Sihir, bizatihi bir harika dEğil, harika gibi gössterme tekniğidir. Bu yüzden sihirde hep bir şeyleri gizleme, yani ‘‘ikiyüzlülük’’ vardır. Bu haliyle sihir bizatihi şerdir.
Kuran ilimleriyle uğraşanlar, özellikle müfessirler sihrin muhtelif türlerinden bahsederler. Büyük müfessir Fahreddin er-Razi tefsirinde 8 türe dikkat çekmiştir:
1. Bir adı da Kildani büyüsü olan yıldızları kullanarak yapılan büyü. Bu tür büyü, Hz. İbrahim'in peygamber olarak gönderildiği Mezopotamya'da yaygındı.
2. Vücudun bazı iç kuvvetlerini geliştirenlerin olağanüstü etkilerle ortaya koydukları büyüler.
3. Cinlerin kullanılmasıyla yapılan büyü.
4. Halüsinasyon yaratma, gözü aldatma şeklinde yapılan büyü.
5. Aletler kullanılarak yapılan, illüzyon sergileyen büyü.
6. Kimyasal maddeler kullanılarak yapılan büyü.
7. Sözde uyutarak, hipnotize ederek yapılan büyü.
8. İnsanlar arasında söz taşıyıp fitne çıkarmak suretiyle yapılan büyü.
İslam bilginlerinin büyü konusunda ittifak ettikleri noktalardan biri şudur: Büyüyü bilmek değil, yapmak günahtır. Sadece bilmek günah olamaz. Çünkü bilginin her türü makbuldür. Kötü olan, bilginin insan aleyhine kullanılmasıdır. Bazı bilginler daha da ileri giderek, büyüye ilişkin bilgilerin edinilmesini bir kifaye farz olarak görürler. Yani, Müslüman toplumda en azından bazı kişilerin büyü ilmini bilmeleri bir borçtur.
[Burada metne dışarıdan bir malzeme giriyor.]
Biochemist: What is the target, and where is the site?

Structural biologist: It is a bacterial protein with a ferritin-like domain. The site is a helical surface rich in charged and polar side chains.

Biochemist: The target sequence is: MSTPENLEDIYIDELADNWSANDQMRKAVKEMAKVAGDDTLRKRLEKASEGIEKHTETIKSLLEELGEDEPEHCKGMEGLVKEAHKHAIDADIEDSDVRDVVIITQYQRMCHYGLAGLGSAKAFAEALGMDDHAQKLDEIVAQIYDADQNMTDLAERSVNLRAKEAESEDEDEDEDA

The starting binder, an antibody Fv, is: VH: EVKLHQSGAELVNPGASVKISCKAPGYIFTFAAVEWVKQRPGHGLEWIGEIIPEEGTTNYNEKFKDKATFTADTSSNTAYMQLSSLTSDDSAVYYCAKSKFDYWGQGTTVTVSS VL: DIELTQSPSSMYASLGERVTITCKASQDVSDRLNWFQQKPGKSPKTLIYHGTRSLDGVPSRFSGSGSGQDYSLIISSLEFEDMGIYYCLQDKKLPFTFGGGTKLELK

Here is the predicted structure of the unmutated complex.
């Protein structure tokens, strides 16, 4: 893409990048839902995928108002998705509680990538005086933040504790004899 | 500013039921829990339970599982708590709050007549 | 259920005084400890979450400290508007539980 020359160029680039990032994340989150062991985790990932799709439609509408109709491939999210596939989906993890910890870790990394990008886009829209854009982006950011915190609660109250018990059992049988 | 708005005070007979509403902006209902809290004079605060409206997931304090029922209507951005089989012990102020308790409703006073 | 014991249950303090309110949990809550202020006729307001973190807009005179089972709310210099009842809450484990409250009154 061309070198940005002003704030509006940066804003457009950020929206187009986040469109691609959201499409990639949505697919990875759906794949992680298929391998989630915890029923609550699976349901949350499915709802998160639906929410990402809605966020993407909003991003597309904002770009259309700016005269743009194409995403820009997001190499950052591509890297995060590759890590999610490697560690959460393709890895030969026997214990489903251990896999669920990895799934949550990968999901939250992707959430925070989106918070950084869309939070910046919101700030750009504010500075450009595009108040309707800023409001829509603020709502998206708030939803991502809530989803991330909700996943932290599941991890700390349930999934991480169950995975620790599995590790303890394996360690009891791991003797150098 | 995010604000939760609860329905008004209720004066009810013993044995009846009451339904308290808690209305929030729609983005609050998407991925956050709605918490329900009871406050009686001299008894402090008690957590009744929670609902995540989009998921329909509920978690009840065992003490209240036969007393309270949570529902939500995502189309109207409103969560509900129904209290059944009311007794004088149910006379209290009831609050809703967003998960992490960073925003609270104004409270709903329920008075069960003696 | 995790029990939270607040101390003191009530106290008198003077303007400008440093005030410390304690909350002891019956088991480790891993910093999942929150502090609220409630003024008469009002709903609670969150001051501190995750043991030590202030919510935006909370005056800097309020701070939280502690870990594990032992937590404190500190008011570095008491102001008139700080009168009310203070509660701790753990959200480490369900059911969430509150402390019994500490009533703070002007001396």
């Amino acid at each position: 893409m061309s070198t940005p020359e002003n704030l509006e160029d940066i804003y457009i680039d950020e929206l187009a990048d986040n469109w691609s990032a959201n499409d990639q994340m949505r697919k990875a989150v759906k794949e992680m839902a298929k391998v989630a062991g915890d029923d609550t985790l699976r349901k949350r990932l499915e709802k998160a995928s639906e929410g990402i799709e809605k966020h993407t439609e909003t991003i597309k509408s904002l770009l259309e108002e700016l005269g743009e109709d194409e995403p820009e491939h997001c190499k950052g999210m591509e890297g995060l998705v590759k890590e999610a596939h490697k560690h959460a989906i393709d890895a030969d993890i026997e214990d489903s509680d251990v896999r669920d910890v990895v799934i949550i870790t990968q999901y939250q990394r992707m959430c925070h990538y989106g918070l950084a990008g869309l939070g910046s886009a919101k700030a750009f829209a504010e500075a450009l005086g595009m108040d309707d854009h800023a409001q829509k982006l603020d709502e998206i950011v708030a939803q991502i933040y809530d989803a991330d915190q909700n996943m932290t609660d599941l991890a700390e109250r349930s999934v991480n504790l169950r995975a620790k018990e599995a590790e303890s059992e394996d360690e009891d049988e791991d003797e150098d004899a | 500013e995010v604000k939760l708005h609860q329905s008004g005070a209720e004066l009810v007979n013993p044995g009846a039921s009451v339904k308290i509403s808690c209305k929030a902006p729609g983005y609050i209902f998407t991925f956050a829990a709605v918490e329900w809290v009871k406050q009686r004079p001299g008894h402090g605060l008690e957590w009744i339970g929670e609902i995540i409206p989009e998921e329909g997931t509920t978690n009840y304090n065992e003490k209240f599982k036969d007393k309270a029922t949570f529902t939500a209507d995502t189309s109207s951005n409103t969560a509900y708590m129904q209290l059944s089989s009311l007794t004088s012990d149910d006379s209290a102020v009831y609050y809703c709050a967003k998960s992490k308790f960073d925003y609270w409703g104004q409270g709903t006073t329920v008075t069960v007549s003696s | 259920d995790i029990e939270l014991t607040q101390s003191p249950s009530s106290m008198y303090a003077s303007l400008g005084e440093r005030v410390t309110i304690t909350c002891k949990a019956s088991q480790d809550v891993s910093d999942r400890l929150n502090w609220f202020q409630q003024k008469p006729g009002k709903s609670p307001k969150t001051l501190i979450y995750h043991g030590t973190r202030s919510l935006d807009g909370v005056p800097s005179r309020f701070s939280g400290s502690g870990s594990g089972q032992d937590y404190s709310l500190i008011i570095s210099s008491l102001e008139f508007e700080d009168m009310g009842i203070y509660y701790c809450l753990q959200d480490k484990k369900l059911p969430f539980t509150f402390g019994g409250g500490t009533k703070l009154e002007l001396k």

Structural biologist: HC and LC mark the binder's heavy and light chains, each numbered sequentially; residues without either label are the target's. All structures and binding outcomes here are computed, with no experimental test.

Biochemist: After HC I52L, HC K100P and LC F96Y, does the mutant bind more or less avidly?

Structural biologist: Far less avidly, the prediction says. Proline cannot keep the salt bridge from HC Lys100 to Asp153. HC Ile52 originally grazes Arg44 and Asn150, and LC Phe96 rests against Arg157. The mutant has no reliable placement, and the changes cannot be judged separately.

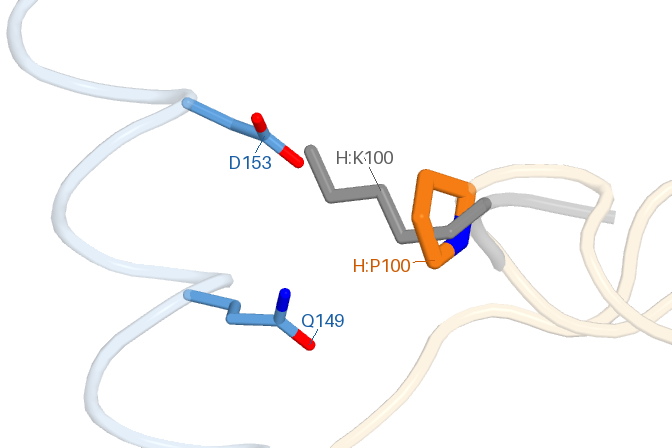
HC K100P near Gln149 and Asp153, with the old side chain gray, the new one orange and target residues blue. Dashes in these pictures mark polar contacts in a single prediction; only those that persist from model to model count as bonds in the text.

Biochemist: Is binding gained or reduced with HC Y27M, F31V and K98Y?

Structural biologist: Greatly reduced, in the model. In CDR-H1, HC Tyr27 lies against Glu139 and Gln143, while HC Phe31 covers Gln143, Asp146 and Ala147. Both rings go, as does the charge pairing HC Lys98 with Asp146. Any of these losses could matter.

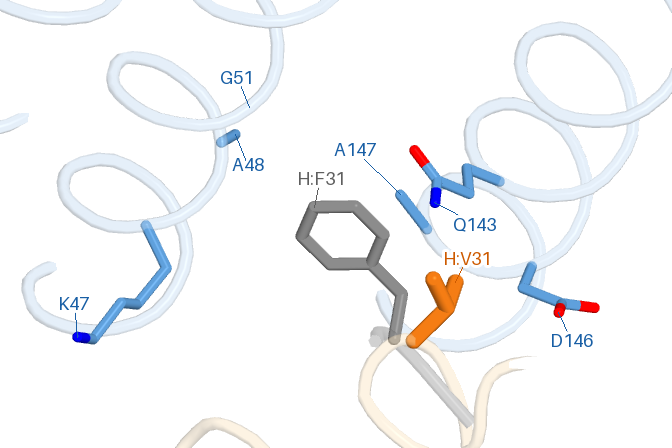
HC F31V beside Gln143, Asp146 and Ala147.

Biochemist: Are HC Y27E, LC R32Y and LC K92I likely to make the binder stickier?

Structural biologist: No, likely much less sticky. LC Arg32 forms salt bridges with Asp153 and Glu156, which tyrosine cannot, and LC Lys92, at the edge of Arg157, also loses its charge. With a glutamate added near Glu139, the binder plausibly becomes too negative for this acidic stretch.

Çünkü bu bilginin yokluğu, büyüye çarpılanların kurtarılmasını engeller ki bu da günahtır.
İkinci ittifak noktası da büyünün icrası kadar, büyüye bel bağlayıp ondan medet ummanın da günah olduğudur.
Hadiste: ‘‘Büyüyü tasdik eden, cennete giremez’’ deniyor. (Zehebi, 46).